What’s a wadder? I’ll tell you at the end.

Last night I made a pasta recipe from a pin I found on Pinterest (if you want an invitation, let me know in the comments). I was intrigued by the balsamic reduction and hey, you can never go wrong with butter. I even thought it might be something to add to my son Ben's food blog.

It looked so yummy.
I always follow the recipe the first time I make it because I figure I won’t know how it was supposed to taste if I run around altering things right out of the gate. The one exception is that I will cut a recipe in half—there are just two of us and unless I’m positive we will love a new dish, I don’t want to risk having a lot of food we don’t like sitting around in the fridge.

And I had my doubts while making this dish. Partly it’s because the vinegar smelled awful while reducing, even though it was good vinegar. I was a little worried too that the combination of vinegar and brown sugar would lead to a sweet and sour taste, which I don’t care for in the least.

It didn’t taste like sweet and sour, I’ll give the dish that much. But it was awful. I asked Kent for his take on the dish and he said all he tasted was a thin sweet taste plus a very sharp bitter taste. I was less eloquent and said it was gross.

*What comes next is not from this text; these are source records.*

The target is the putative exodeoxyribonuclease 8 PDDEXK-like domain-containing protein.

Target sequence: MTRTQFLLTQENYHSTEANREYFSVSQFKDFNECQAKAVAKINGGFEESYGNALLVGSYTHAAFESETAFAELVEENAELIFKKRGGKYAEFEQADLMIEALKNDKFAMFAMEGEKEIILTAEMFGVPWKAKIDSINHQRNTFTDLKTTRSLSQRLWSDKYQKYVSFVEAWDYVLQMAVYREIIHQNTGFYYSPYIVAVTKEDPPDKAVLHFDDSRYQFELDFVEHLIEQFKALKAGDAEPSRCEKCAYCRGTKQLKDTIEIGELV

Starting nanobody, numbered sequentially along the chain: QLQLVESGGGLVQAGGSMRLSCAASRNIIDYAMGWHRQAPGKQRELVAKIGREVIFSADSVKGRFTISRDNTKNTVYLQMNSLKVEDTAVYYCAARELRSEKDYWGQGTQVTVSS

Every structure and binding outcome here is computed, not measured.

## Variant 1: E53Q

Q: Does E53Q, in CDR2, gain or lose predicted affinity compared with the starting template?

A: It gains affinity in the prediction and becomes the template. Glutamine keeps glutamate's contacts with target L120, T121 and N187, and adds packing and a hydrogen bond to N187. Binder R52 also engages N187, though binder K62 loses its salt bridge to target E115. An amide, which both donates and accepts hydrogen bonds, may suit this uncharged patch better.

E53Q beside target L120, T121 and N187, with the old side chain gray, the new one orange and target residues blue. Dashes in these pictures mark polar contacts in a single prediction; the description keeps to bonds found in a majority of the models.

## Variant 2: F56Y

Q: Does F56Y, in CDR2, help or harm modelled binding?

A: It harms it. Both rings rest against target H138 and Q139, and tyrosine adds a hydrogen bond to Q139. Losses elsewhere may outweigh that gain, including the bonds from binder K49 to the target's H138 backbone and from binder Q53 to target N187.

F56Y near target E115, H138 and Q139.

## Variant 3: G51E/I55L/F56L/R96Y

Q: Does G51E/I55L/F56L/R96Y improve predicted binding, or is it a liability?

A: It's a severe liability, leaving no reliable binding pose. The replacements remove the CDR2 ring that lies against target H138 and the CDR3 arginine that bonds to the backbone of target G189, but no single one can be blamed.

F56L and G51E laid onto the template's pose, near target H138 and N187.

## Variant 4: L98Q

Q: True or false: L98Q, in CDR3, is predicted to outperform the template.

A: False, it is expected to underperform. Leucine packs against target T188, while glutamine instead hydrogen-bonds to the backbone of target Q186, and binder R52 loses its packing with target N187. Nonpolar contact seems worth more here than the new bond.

We always talk through dishes we’ve made for the first time, looking for ways to improve them or create alternatives so the dish is even more versatile. In my opinion, this dish would have been better served to have no vinegar or sugar, stick with the butter and put in a few hot pepper flakes. But then it’s changed beyond recognition from the original recipe and has become something else entirely. Something I might actually eat.

And here’s your weird word for the day: a wadder is what you call a ruined sewing project. You just wad that sucker up and move on. That’s what I’m doing with this recipe.

5 comments:

Kent J said...

The worst part of a failed dinner...that you still have to do the dishes.

edj3 said...

And thank you for doing them this morning. I was dreading facing the visible reminder of that failure.

Jeanne said...

"Wadder" is also a good word for a failed writing project. There's something satisfying about having a copy to wad up and throw across the room.

FreshHell said...

I hate when that happens. Especially since you still have to find something to eat and are forced to fix TWO things because the first was a failure. That happens less often to me now and I always fiddle with recipes, substituting ingredients if, for example, it includes something I refuse to eat or simply don't have on hand. Usually turns out fine.

edj3 said...

Yeah I won't make recipes that have unnatural (to me) food combinations. I did think this would be tasty because I like everything in it. Fortunately we had some leftovers in the fridge so bye bye nasty pasta.